▶ WORK INSTRUCTIONS:
Leave the pictures out and quote only the lines from the one with "Q24H, laid onto" down to the end of the listing below.

*** MATERIAL SHOWN ***

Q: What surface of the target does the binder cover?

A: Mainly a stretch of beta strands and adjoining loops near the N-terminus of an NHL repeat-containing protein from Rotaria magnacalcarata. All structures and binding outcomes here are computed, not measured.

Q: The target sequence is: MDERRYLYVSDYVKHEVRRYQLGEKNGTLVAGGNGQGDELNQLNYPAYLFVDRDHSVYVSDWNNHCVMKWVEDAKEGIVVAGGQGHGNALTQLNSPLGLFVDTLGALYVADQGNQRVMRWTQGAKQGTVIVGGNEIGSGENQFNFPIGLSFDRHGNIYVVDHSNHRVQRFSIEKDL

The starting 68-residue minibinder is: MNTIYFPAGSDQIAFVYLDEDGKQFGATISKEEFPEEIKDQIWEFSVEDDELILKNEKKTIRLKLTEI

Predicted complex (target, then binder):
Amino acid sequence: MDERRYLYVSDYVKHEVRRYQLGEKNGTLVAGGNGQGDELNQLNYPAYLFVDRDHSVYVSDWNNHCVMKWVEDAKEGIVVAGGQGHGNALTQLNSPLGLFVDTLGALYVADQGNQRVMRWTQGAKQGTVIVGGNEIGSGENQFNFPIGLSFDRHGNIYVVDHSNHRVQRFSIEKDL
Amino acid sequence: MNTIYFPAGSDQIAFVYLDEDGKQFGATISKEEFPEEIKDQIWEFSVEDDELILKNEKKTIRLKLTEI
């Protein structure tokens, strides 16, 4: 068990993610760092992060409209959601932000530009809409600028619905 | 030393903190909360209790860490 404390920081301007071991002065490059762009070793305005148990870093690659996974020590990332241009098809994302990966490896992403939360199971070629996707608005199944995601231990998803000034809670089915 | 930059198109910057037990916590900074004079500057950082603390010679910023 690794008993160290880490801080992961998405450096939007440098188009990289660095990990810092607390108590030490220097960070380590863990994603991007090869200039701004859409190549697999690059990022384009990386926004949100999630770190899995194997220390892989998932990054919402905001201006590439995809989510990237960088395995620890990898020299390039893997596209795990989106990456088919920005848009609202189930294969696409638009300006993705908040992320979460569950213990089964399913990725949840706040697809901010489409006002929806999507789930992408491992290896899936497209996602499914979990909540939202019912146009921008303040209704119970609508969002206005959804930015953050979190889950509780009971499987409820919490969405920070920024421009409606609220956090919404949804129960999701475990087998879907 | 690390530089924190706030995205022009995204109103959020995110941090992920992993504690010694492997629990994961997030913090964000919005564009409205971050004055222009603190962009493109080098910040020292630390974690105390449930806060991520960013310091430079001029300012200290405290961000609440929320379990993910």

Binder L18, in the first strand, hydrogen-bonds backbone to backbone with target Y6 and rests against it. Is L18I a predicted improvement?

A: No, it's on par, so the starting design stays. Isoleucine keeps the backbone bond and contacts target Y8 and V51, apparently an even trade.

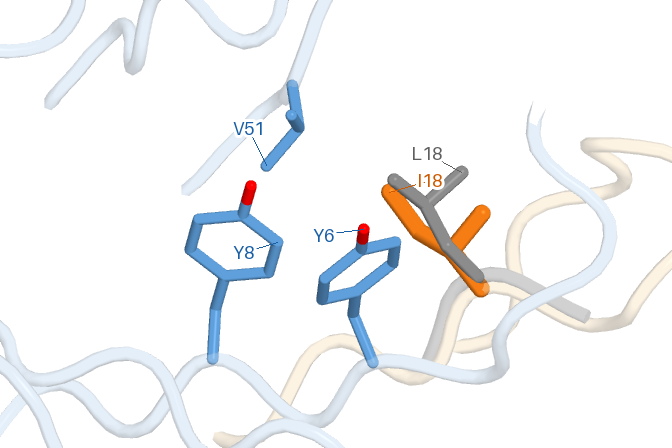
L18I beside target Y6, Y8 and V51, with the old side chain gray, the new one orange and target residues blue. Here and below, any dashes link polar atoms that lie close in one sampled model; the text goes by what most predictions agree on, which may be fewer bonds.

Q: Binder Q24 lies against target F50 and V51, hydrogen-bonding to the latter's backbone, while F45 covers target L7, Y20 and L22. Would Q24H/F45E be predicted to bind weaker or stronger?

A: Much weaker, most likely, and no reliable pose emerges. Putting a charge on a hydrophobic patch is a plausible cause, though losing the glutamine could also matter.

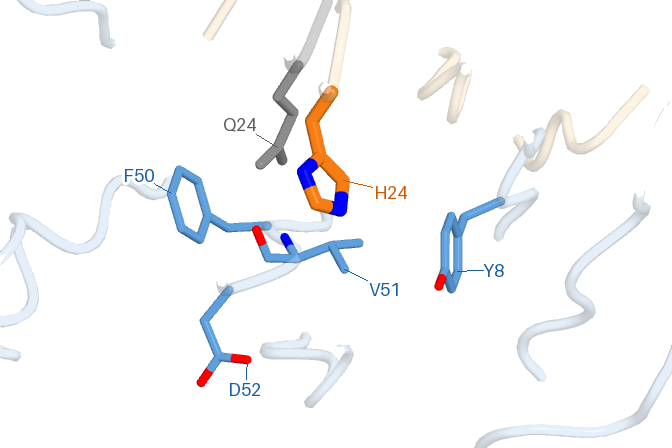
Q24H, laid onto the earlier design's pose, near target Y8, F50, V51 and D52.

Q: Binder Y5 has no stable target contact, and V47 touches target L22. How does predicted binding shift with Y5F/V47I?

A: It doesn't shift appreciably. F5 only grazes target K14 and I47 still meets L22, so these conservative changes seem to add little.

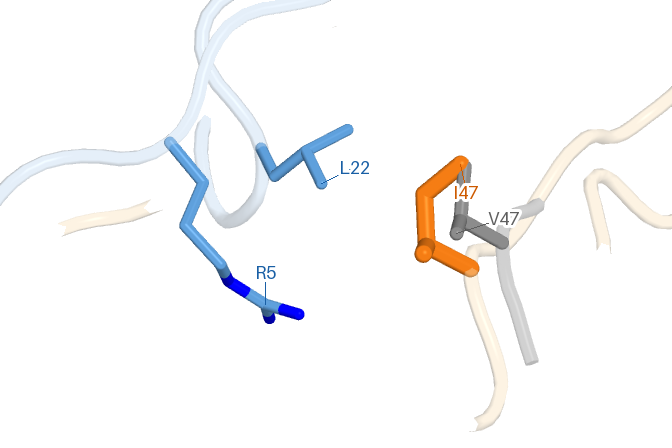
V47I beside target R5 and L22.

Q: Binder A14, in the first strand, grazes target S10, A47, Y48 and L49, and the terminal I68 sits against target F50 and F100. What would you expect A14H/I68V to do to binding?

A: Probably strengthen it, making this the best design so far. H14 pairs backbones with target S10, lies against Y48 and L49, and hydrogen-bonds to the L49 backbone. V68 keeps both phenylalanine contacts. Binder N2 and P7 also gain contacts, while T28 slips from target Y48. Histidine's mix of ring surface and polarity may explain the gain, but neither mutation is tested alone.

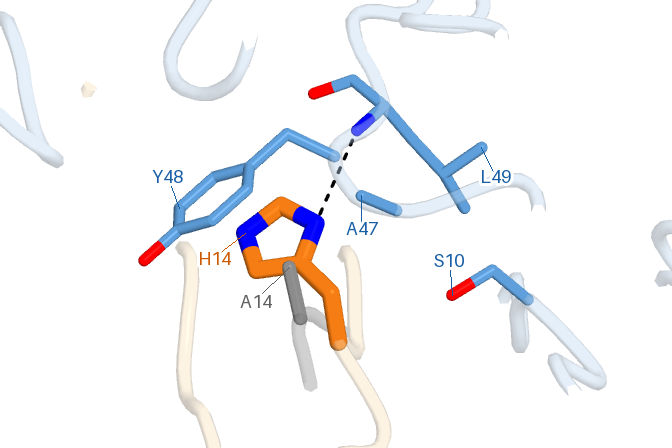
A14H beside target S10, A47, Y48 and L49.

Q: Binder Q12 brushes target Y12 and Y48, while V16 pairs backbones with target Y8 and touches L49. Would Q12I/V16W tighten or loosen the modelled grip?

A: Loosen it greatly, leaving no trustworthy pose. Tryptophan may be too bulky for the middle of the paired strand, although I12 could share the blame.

***

▶ OUTPUT FOR THIS EXERCISE:
Q24H, laid onto the earlier design's pose, near target Y8, F50, V51 and D52.

Q: Binder Y5 has no stable target contact, and V47 touches target L22. How does predicted binding shift with Y5F/V47I?

A: It doesn't shift appreciably. F5 only grazes target K14 and I47 still meets L22, so these conservative changes seem to add little.

V47I beside target R5 and L22.

Q: Binder A14, in the first strand, grazes target S10, A47, Y48 and L49, and the terminal I68 sits against target F50 and F100. What would you expect A14H/I68V to do to binding?

A: Probably strengthen it, making this the best design so far. H14 pairs backbones with target S10, lies against Y48 and L49, and hydrogen-bonds to the L49 backbone. V68 keeps both phenylalanine contacts. Binder N2 and P7 also gain contacts, while T28 slips from target Y48. Histidine's mix of ring surface and polarity may explain the gain, but neither mutation is tested alone.

A14H beside target S10, A47, Y48 and L49.

Q: Binder Q12 brushes target Y12 and Y48, while V16 pairs backbones with target Y8 and touches L49. Would Q12I/V16W tighten or loosen the modelled grip?

A: Loosen it greatly, leaving no trustworthy pose. Tryptophan may be too bulky for the middle of the paired strand, although I12 could share the blame.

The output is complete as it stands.